最终忍不住,春意伸手轻轻握着宋闲的那带着茧子的大手,头更是靠在宋闲的怀里,闭上眼睛缓缓的睡了过去。
有相公在,不管在任何地方都是安全的。
次日醒来后,春意这才发现自己居然紧缩到宋闲的怀里,而宋闲也不知何时醒过来,嘴角带着暖暖的笑意盯着春意。
“我……我先起来!”
哪怕两人老夫老妻,春意还是那般害羞。
宋闲看着春意离去后,挣扎起来靠坐在床榻上,单衣大开,露出里头那硬朗的胸膛。
厨房的东西估计是清风放这里的,虽然不知道这些东西他到底从哪里拿来的。
既然有食材,春意也做的丰富些。
只是在吃饭时,春意总觉得气氛怪怪的,特别是祁壹低垂着头,全身散发着冷气场。
“若我们没回京都,他会怎么处置我们?”
许久,祁壹才缓缓开口,这件事情,春意还不知情,满脸困惑的看向宋闲。
“宋将军的腿不适合折腾。”
清风在旁淡淡的说道,听闻是宋闲的事情,春意当然是着急些,自是伸手握住了相公的手。
宋闲没开口回应,祁壹只是抬头冷冷的扫了清风一眼,可对于清风相当于什么事情都没发生般,以及吃着自己面前的饭菜,时不时为丑丫夹几口饭菜。
祁壹的脸色也越来越不好。
当然,三人之间的气场,春意并未看见,她所关心的也只有宋闲,清风即说宋闲的腿不适合折腾,那么在这段时间里,宋闲几乎是不能离开这个地方。
若宋闲无法离开此地,那京都那边会有什么样的变动呢?
这个问题没人知晓。
宋闲手握兵符,若从狩猎场的途中消失,定是会引起祁赢的警惕,这点不单单宋闲,春意与祁壹也能想到。
兵符!这个让所有帝王警惕的东西。
当初祁赢会和在新婚后当作礼物赠与宋闲,难不成等待的就是今天,还是说祁赢早就算计好了一切?

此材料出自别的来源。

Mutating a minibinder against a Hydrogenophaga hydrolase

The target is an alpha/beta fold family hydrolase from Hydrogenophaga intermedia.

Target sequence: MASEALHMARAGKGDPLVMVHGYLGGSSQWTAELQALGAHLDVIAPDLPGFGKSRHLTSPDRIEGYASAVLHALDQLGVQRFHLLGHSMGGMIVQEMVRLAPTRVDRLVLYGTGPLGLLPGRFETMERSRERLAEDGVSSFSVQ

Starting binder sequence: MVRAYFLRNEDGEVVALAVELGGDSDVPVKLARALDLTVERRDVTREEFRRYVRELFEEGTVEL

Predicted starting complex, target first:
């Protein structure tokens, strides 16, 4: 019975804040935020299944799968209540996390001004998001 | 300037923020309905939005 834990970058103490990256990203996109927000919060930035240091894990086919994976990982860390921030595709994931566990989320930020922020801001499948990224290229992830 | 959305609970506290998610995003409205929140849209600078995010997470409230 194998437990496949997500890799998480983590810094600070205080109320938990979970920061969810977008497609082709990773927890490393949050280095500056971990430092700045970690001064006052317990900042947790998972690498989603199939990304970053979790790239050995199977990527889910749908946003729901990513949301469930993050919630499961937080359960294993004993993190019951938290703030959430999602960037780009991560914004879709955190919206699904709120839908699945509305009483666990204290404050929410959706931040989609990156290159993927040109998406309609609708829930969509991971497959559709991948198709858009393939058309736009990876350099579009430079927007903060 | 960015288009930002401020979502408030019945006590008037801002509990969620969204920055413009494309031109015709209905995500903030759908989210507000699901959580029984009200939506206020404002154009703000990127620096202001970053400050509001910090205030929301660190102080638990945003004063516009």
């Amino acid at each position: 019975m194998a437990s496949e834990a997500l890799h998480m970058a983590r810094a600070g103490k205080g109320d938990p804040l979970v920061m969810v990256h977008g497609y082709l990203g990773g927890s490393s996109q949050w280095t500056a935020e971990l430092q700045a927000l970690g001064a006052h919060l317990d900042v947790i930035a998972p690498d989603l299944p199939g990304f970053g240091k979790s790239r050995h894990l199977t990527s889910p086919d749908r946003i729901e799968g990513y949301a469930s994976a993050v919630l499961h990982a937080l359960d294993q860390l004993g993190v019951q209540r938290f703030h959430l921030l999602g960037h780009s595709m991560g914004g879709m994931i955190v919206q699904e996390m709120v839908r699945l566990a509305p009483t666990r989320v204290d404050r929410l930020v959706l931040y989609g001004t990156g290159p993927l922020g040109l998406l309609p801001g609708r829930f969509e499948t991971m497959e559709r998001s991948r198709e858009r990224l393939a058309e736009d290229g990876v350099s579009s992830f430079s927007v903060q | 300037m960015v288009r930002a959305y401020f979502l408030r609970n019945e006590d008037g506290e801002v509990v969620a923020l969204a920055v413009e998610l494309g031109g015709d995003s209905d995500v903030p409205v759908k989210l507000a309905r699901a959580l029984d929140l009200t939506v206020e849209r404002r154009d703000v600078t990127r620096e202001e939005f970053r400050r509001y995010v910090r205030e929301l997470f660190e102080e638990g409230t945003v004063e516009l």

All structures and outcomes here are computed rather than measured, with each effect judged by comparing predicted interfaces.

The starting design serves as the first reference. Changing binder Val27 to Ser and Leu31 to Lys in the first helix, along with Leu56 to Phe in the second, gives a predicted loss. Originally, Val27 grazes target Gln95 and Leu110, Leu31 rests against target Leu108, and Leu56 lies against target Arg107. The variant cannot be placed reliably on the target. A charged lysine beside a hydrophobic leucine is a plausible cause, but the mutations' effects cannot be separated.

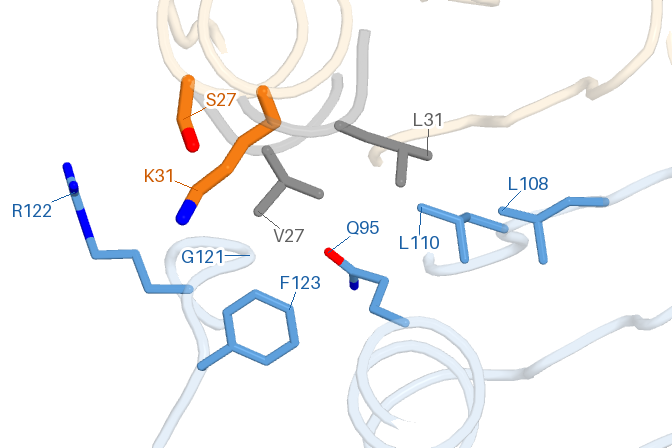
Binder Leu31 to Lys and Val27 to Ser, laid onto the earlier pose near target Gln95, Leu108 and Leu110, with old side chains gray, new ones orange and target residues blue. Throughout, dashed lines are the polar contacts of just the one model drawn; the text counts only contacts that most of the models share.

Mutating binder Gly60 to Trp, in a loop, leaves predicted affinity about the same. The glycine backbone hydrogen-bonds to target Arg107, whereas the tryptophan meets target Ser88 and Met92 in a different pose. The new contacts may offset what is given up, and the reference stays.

不管如何,祁壹得先行离开,而宋闲的兵符不能交到祁壹的手上,只能等着腿上的伤好后在离开。
至于外面等待宋闲又会是什么,那只能等着祁壹出去后,才可以知晓。
俗话动骨伤筋一百天。
好在清风说,修养几天等骨头固定住后方才可以出去,春意这才放下心来。
午时祁壹便离开了,让春意疑惑的是,丑丫并未跟祁壹一起走,两人似乎在闹着什么矛盾,两小口的事情,春意不好插手,故此也没有多问,若丑丫真的想与自己说,她自是愿意做这个聆听者。
悬崖下,无论是空气,还是阳光都要比上头好的多,在这里有一种归隐山田的感觉,春意只觉得从未过的轻松与舒心。
宋闲因为腿,被清风用着木板固定后,便不能乱行走,时不时坐在床榻上,而照顾宋闲的事情,便是春意亲力而为。